■ Problem to solve
In the lines below, count those containing the word "where" and give the number alone.

• • • • •

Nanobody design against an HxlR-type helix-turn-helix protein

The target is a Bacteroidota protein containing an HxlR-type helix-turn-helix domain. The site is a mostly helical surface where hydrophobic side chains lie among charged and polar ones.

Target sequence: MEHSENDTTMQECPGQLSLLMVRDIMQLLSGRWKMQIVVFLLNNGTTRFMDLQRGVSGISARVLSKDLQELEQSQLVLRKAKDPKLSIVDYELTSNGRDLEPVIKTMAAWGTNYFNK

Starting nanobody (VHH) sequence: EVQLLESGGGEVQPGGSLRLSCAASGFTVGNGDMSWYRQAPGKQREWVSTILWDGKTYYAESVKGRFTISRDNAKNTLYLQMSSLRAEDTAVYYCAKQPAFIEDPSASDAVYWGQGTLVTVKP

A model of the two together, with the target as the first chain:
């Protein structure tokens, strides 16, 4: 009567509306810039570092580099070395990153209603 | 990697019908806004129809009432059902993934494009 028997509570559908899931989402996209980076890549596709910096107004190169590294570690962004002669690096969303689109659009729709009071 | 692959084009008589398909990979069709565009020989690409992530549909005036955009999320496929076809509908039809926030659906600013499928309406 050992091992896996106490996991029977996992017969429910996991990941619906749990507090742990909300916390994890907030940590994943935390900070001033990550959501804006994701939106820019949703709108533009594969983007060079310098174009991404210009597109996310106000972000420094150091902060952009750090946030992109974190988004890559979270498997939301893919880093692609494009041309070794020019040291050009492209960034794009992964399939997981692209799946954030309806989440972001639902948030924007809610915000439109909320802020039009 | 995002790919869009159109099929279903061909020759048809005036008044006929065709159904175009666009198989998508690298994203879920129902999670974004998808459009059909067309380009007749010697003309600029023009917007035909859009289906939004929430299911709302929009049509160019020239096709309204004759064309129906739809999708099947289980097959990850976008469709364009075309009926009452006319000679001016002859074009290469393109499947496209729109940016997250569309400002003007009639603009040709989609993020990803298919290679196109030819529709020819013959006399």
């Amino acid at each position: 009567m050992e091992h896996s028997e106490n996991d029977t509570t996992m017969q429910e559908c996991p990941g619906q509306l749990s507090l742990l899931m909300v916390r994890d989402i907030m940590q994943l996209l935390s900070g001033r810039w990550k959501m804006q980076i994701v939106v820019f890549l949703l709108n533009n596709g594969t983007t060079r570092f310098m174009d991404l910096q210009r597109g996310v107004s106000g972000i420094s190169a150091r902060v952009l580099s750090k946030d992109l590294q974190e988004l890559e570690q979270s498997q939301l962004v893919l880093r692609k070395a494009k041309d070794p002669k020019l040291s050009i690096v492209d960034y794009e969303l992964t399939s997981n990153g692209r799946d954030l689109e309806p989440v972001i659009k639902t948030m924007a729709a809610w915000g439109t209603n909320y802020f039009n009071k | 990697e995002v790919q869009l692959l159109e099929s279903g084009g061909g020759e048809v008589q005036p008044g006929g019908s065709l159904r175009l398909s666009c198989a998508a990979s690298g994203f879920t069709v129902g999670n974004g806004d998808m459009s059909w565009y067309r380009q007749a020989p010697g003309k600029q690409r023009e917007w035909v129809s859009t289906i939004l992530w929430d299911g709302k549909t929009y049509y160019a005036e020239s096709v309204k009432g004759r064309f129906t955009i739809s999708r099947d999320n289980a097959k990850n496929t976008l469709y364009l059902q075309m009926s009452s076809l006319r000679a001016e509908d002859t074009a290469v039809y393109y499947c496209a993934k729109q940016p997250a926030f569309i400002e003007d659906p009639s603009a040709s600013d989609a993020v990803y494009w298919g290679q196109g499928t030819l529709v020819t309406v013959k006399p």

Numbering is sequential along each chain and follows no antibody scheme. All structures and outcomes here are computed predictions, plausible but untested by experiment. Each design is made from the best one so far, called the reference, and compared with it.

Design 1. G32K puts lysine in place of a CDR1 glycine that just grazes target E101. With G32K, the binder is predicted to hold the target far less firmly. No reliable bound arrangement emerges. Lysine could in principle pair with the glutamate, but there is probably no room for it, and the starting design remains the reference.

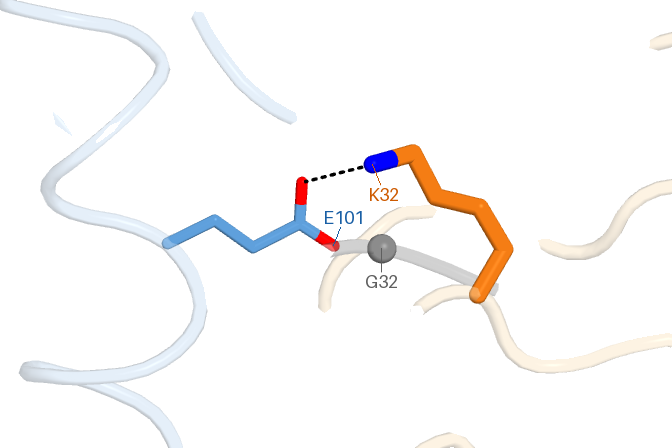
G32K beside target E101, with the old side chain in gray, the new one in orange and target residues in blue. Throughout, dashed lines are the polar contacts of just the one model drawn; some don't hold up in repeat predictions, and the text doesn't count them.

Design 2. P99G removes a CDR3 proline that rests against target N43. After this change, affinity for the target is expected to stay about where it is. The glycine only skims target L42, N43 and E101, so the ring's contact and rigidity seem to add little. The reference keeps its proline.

• • • • •

■ Response
2